Releases: ClementiGroup/pyODEM
Major Update - Protein non-bonded interactions implemented
Non-Bonded Protein Interactions for Larger Proteins
Implemented features to handle larger proteins. This required implementing MPI in order to distribute the protein data and calculation onto multiple cores to deal with scaling to larger proteins.
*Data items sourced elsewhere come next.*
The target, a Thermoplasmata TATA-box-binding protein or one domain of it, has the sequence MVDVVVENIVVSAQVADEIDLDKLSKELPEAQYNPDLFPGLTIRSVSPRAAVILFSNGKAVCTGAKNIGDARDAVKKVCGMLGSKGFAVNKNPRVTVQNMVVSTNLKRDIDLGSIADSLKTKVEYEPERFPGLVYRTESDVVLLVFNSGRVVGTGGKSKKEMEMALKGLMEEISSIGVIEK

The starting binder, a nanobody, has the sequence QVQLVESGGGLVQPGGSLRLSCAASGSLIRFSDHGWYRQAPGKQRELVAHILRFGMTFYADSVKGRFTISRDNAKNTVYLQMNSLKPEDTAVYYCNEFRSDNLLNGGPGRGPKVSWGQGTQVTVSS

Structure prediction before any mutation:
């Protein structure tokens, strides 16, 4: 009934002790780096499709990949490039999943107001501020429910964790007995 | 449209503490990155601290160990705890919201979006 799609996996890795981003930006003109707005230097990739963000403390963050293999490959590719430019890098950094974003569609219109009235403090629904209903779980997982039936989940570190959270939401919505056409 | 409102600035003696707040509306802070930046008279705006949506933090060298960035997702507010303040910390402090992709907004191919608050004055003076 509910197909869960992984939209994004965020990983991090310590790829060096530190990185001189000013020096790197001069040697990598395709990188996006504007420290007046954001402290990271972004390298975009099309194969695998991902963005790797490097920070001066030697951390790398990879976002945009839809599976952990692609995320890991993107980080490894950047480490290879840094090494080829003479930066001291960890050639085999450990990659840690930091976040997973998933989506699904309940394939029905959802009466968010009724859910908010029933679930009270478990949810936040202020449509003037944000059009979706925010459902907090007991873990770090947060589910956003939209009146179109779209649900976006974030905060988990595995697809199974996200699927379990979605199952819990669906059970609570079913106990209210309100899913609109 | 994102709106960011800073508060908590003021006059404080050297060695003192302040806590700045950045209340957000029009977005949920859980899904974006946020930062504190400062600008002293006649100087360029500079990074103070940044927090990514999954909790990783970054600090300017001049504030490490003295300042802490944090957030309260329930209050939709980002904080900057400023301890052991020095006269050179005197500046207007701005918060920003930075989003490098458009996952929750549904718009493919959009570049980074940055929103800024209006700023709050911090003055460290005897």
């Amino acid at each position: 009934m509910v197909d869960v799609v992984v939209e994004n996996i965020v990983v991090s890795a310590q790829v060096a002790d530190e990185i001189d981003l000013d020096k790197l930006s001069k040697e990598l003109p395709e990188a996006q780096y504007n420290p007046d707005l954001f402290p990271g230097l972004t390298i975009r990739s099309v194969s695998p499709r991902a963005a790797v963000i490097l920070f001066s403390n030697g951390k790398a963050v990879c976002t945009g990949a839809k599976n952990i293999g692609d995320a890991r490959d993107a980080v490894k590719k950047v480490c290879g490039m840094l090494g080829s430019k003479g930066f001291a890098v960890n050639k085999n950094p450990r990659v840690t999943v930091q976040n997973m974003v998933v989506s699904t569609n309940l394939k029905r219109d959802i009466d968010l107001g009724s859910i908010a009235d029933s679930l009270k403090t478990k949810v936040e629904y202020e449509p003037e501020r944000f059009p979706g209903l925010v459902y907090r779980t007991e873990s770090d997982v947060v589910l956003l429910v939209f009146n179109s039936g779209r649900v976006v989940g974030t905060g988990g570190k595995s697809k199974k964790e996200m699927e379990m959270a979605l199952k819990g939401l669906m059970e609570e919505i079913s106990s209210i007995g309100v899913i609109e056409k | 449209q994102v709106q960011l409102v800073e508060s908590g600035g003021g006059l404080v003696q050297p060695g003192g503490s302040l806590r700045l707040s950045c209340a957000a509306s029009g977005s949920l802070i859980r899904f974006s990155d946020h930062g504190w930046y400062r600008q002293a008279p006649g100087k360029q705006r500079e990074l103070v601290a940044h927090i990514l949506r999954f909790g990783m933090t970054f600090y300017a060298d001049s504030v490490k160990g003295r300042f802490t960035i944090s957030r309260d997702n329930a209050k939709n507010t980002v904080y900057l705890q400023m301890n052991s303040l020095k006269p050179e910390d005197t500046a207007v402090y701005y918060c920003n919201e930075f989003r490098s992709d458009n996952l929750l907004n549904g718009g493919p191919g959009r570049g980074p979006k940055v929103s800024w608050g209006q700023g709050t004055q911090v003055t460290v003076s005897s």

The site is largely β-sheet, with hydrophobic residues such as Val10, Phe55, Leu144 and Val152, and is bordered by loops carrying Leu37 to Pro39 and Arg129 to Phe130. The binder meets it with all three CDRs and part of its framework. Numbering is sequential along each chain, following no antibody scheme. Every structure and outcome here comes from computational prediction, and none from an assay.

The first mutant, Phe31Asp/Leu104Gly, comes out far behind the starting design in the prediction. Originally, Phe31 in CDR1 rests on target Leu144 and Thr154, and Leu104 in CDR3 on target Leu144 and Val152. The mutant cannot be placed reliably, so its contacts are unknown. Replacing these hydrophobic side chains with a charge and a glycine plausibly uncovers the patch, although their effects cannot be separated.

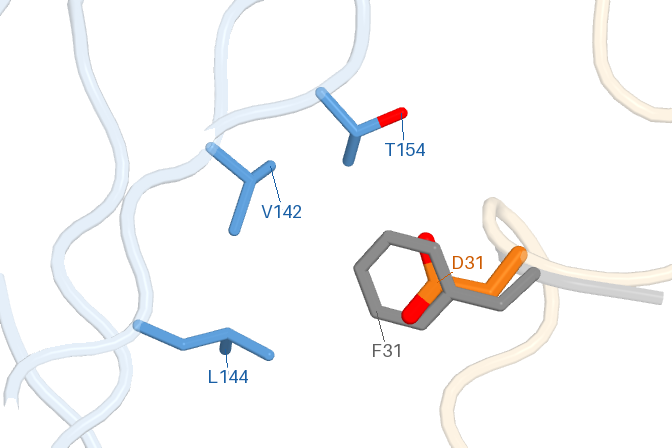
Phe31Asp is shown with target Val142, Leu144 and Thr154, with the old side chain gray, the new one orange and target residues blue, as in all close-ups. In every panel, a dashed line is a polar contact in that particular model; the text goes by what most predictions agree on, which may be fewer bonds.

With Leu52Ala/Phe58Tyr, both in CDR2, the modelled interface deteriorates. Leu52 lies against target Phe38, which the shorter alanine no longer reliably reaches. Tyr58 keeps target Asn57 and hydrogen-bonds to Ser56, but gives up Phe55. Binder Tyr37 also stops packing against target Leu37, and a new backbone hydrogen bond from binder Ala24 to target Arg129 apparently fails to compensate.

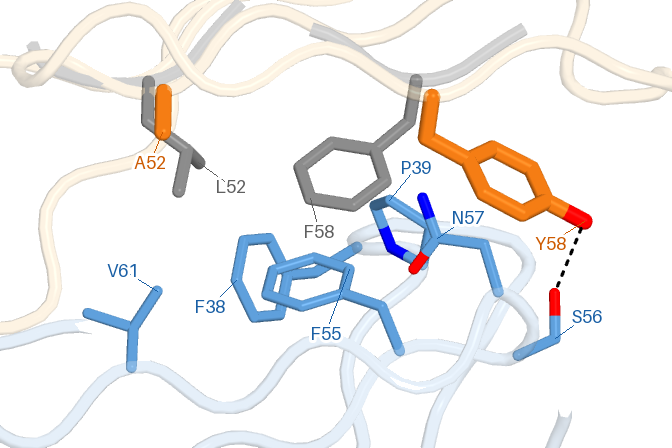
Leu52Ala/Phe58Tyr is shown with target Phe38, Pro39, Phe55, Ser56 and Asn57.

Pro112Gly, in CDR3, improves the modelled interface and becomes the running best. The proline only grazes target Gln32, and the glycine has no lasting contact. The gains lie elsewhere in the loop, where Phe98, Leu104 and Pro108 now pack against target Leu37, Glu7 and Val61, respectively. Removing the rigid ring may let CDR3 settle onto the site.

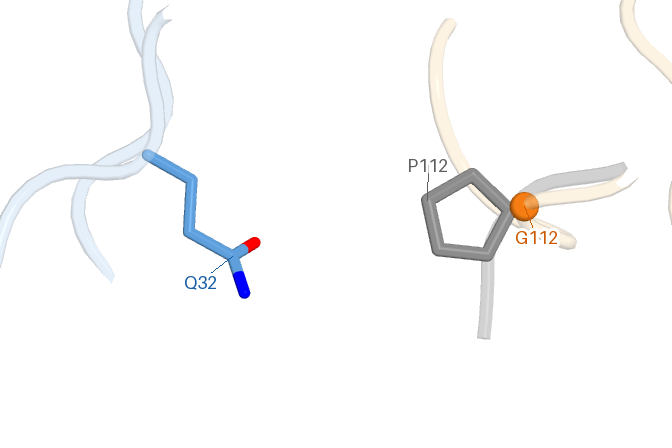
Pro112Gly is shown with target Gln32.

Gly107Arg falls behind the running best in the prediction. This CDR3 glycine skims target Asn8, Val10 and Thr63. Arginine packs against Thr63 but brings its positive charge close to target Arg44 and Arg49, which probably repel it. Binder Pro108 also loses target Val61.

This also required implementing a new coarse-grained model that defines generic non-native interactions to reduce the number of adjustable parameters thereby reducing the search space of protein model parameters.
Updated Features
- Implemented non-bonded pair interactions into a protein model. (requires pysph)
- Implemented parallelization using the mpi4py package to improve scaling to larger proteins and larger data-sets.
- Model loaders now work so that models can be loaded in parallel.
- Implemented helper functions that partition the data onto multiple cores based upon the discrete state assignment of the protein conformation.
- Compute the quality factor in a distributed manner thereby speeding up the computation.
Dependencies
- model_builder (https://github.com/ajkluber/model_builder)
- mdtraj
- numpy
- scipy
- multiprocessing
- mpi4py
- pysph (https://pysph.readthedocs.io/en/latest/)
See publication: Chen, J., Chen, J., Pinamonti, G. & Clementi, C. Learning Effective Molecular Models from Experimental Observables. J. Chem. Theory Comput. 14, 3849–3858 (2018).
Initial Release
Initial Release of pyODEM
Basic features of pyODEM are implemented and tested. The goal is to optimize a coarse-grained protein model using either real or synthetic histogram data, i.e. FRET (Forster Resonance Energy Transfer).
Basic Features
- Load protein models per ajkluber's model_builder package.
- Compute coarse-grained protein potential energy.
- Compute a quality factor and its logarithm based on histogram data, i.e. distance FRET data.
- Determine discrete state probabilities due to changing the coarse-grained protein model's parameters.
- Select optimal coarse-grained protein model parameters based upon quality factor using a non-linear optimizer.
Dependencies
- model_builder (https://github.com/ajkluber/model_builder)
- mdtraj
- numpy
- scipy
- multiprocessing
See publication: Chen, J., Chen, J., Pinamonti, G. & Clementi, C. Learning Effective Molecular Models from Experimental Observables. J. Chem. Theory Comput. 14, 3849–3858 (2018).